ソータのことが好き……いや、ないな

「……はぁ」

 気分転換になるかと思い、オレはとぼとぼと城内を散歩しながらため息を吐く。

「ご気分が優れませんか?」

 すると横からメイドのアイラが声をかけてきた。


 城の厚意で上等な服を貸してもらい……最初はスカートを提供されたが、オレが嫌がるとズボンタイプのものを提供してくれた……そのうえメイドさんを引き連れていると、どうやらオレはどこぞの貴族様と周りからみられるようだ。すれ違う城勤めの人たちから、廊下で顔を合わせるたびに会釈をされるのは、何だか面映ゆい。

 つい先ほども、数人のメイドとすれ違った際に、恭しく首を垂れられたところだった。
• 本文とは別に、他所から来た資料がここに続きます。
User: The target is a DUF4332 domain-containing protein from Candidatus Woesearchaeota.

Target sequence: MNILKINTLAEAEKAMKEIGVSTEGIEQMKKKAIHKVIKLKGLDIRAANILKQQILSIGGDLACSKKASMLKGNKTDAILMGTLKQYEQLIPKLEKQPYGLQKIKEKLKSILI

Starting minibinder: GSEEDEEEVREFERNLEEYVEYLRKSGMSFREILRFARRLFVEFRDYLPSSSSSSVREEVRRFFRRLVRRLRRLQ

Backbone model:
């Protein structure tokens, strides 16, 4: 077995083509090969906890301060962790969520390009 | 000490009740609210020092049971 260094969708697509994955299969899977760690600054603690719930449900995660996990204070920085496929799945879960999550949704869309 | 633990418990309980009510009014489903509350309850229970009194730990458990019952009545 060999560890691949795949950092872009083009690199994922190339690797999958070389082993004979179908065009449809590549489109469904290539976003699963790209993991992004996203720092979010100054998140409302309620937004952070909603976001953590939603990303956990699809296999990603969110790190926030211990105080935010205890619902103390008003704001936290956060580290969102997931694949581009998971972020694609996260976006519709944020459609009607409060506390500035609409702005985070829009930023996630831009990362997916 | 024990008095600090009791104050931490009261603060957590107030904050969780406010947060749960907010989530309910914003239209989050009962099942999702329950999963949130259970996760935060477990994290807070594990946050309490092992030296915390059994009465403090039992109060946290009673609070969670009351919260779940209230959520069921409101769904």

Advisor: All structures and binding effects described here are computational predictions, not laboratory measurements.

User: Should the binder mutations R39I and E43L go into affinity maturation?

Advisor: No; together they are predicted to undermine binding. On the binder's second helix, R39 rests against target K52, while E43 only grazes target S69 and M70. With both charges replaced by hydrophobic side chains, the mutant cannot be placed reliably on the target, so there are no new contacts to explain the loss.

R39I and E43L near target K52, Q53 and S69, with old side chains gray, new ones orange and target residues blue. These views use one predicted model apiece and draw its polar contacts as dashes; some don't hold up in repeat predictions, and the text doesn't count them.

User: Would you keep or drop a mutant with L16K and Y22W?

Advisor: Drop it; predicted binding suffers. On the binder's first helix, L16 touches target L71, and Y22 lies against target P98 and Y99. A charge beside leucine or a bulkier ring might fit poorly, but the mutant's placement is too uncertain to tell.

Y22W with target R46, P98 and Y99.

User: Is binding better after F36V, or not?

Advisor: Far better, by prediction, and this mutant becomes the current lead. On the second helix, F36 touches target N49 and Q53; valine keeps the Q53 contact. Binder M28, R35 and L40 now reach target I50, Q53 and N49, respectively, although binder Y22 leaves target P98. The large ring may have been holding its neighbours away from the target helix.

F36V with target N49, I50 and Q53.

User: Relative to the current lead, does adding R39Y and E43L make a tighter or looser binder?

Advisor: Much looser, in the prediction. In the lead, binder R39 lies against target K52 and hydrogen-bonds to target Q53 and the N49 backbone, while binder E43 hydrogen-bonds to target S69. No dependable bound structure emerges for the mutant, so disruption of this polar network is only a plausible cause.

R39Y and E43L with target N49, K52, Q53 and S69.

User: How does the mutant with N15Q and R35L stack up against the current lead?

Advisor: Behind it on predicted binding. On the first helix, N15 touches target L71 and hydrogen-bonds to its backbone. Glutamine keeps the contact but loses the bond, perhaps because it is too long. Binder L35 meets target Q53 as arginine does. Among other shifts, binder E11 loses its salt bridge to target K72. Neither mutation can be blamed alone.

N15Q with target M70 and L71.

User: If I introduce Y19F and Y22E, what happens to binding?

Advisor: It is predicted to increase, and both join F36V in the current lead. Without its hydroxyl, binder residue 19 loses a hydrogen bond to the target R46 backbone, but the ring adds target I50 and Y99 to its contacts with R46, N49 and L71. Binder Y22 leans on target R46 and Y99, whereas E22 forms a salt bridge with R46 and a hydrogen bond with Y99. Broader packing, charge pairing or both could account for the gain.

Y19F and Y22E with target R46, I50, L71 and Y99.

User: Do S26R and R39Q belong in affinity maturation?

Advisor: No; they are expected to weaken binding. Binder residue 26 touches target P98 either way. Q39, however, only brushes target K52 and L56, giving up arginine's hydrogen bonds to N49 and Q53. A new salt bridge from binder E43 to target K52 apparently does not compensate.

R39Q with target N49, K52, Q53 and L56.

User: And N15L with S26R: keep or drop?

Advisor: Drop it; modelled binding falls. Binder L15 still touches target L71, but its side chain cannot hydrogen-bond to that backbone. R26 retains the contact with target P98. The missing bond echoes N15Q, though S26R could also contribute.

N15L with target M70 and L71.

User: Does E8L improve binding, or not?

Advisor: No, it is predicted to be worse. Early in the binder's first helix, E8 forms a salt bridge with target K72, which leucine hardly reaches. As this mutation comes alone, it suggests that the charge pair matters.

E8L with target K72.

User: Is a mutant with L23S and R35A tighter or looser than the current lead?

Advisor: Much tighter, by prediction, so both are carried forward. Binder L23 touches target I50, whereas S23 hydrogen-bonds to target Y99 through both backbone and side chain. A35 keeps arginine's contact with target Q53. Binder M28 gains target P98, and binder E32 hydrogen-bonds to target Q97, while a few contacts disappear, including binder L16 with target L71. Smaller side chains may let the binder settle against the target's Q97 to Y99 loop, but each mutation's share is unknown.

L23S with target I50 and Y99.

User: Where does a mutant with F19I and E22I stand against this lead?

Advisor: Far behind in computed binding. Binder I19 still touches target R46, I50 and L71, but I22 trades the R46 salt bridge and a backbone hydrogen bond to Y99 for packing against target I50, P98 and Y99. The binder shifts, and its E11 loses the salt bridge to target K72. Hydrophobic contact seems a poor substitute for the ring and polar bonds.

挙動不審に「あ、ども……」などと自信なさげに返答をするオレを、果たして彼女らはどう思ったのだろうか。確認する勇気はオレにはない。

 オレはアイラの問いかけに首を小さく横に振った。


「あ、いや……。別に体調が悪いとか、そういうわけじゃないんだけど」

 オレはポリポリと頬をかくと、ちらりと自身の姿を見下ろす。

「元々オレは片田舎の農家出身だからさ。こんな華々しい雰囲気に慣れないというか……。こんなのんびりしていていいのかなって。……ソータのことだって、全然音沙汰が無いし……」

 ソータの情報は、意図されているのか全然オレの元には届かない。オレと違って牢屋に閉じ込められて尋問受けている……そんな又聞きの情報しかオレは持っていなかった。話をしたいと懇願しても相手にしてもらえず、あろうことかオレが洗脳を受けていると疑われたレベルだ。
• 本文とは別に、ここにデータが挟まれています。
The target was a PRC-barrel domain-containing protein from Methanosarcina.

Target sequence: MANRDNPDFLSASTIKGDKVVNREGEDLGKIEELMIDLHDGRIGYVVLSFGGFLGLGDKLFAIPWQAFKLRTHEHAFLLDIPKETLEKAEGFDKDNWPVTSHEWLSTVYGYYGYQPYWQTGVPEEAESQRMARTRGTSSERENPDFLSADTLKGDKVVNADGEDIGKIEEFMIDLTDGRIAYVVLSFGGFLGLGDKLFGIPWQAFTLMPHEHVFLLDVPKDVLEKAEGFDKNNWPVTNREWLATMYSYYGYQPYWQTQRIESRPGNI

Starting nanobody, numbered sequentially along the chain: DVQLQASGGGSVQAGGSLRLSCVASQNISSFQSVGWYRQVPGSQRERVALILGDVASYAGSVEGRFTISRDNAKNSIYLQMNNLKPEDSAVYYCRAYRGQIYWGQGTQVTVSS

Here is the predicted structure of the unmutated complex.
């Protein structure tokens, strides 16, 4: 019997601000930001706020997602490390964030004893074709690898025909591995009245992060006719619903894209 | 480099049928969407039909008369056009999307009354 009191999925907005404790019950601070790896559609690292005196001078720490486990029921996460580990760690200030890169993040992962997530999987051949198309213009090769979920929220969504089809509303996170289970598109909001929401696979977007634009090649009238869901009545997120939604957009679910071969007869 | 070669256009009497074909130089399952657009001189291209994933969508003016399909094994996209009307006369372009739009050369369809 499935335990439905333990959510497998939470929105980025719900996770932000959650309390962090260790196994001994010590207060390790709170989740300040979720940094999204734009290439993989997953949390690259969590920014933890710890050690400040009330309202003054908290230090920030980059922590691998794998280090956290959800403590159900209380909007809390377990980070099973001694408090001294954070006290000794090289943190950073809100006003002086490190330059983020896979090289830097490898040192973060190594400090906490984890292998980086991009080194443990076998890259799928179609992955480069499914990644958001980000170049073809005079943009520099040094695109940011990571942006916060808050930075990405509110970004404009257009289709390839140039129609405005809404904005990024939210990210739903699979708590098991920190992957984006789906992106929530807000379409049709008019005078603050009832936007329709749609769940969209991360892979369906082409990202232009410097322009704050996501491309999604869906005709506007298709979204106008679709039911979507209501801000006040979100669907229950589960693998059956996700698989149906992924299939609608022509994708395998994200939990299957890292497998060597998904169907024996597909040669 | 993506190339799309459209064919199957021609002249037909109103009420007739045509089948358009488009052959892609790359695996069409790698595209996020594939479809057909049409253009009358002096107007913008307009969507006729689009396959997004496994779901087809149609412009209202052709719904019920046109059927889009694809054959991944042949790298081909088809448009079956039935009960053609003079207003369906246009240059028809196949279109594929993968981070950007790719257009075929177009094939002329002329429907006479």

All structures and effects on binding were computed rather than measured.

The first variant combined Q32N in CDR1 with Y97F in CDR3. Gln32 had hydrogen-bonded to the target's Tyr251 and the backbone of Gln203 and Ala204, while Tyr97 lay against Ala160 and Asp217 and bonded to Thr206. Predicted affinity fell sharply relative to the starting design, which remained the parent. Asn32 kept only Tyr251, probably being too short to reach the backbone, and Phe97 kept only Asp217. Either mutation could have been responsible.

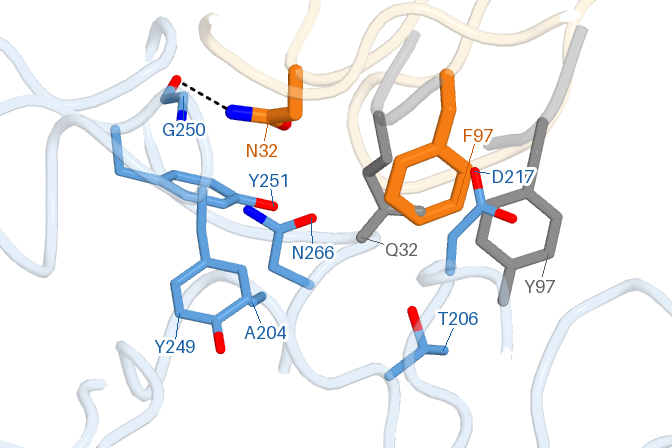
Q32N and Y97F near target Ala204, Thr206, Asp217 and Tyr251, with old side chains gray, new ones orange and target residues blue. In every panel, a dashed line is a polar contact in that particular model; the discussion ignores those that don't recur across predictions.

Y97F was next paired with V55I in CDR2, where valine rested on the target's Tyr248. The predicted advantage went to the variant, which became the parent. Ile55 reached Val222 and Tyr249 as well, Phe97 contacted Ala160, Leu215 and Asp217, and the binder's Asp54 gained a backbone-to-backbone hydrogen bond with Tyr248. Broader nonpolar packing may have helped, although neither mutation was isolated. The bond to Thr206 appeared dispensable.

 俯きがちになったオレを慰めようと思ったのか、アイラが優しい声色で口を開く。

「アリエル様が気に病むようなことはないと思いますよ。ウィニケア様がご招待した以上、アリエル様は重要なお客人です。それに、ご自覚がないのかもしれませんが、かの者は乱波とのことなので、良いようにアリエル様を誘導していた可能性もあります。それ故、接触を避けているのだと思います」

「…………」


 そういうことじゃ、無いんだけどな……。


 周りはことあるごとにソータが悪いように吹聴している。オレがソータを信じ切っているのも、彼が何かしらの洗脳をオレにしている可能性があるから……らしい。オレ自身は当然そんな意識は全くないし、何なら白魔法の教本にあった洗脳を解く魔法だって使ってみた。勿論洗脳なんてされていないから、効果はなかったのだが。それでもこの扱いだ。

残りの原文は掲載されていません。